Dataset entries
= = = = = = =

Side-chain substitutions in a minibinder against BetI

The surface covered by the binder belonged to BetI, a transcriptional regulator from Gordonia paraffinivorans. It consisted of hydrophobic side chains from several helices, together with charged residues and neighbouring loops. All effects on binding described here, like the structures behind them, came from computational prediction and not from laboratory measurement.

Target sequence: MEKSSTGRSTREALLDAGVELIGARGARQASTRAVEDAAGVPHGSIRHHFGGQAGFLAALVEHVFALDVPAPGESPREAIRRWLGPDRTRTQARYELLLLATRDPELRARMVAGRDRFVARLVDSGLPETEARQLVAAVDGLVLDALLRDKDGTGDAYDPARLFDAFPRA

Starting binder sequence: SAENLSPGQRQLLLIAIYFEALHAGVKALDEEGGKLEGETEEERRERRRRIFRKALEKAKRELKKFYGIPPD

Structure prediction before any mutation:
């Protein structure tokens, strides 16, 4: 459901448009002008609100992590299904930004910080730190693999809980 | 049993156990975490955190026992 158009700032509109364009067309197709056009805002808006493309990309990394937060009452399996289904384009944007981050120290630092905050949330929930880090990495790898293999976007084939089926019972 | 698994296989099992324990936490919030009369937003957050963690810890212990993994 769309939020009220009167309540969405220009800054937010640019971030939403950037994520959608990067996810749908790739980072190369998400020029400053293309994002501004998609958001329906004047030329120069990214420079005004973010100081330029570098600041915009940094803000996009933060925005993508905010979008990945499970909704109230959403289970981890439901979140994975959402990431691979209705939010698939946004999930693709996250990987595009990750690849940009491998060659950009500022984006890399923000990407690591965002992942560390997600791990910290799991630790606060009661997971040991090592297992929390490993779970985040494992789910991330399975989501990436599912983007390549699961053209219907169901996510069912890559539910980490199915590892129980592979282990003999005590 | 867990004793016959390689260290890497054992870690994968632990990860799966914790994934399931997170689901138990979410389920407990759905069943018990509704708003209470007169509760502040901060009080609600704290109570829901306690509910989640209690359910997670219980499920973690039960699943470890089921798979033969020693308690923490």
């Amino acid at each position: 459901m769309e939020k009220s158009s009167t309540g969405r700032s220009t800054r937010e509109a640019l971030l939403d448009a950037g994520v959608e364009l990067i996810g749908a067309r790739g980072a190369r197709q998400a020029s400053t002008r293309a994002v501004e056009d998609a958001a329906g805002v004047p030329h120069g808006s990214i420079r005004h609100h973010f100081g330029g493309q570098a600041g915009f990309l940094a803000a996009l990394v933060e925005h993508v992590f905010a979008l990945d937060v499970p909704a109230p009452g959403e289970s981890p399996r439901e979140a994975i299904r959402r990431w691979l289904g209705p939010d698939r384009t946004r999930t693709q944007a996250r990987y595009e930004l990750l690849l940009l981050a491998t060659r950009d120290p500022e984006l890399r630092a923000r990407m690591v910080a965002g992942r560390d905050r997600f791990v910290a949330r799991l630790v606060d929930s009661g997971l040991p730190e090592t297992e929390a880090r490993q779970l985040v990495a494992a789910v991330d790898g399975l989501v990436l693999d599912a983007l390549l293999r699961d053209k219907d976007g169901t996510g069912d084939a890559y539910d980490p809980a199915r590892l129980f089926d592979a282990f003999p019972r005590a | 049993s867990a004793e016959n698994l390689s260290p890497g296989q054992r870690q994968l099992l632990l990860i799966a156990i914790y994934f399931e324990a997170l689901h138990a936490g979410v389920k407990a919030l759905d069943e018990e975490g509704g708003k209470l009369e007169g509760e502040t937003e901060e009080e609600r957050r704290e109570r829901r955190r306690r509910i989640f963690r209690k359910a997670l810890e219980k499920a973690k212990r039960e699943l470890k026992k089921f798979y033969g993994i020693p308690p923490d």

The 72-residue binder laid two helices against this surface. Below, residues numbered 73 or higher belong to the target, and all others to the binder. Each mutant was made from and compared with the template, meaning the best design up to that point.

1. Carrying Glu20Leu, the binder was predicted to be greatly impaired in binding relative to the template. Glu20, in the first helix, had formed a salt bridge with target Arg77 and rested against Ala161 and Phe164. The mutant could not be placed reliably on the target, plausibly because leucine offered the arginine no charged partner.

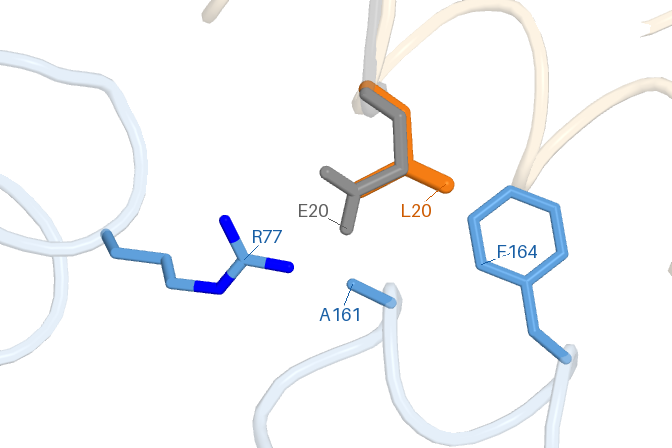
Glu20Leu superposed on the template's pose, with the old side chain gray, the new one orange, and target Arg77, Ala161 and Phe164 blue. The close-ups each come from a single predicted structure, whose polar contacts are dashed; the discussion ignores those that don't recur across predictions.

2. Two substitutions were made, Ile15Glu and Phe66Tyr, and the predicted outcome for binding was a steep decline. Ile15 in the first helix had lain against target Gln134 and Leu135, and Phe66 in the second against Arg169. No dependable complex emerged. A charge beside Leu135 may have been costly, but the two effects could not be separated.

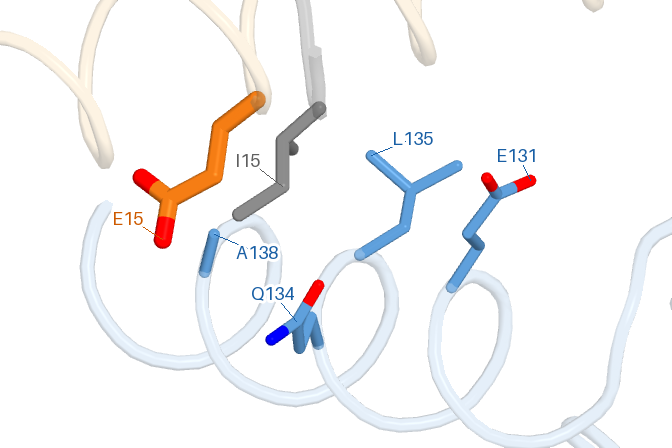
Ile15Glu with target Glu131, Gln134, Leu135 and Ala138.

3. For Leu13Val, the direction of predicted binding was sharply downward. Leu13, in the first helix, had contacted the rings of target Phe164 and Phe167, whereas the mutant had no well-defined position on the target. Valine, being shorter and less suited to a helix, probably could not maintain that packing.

= = = = = = =

GOAL OF THE EXERCISE: Nothing but the lines from the one with "Ile15Glu with target" through the last line of the records above should be retyped, and those word for word.

TASK OUTPUT:
Ile15Glu with target Glu131, Gln134, Leu135 and Ala138.

3. For Leu13Val, the direction of predicted binding was sharply downward. Leu13, in the first helix, had contacted the rings of target Phe164 and Phe167, whereas the mutant had no well-defined position on the target. Valine, being shorter and less suited to a helix, probably could not maintain that packing.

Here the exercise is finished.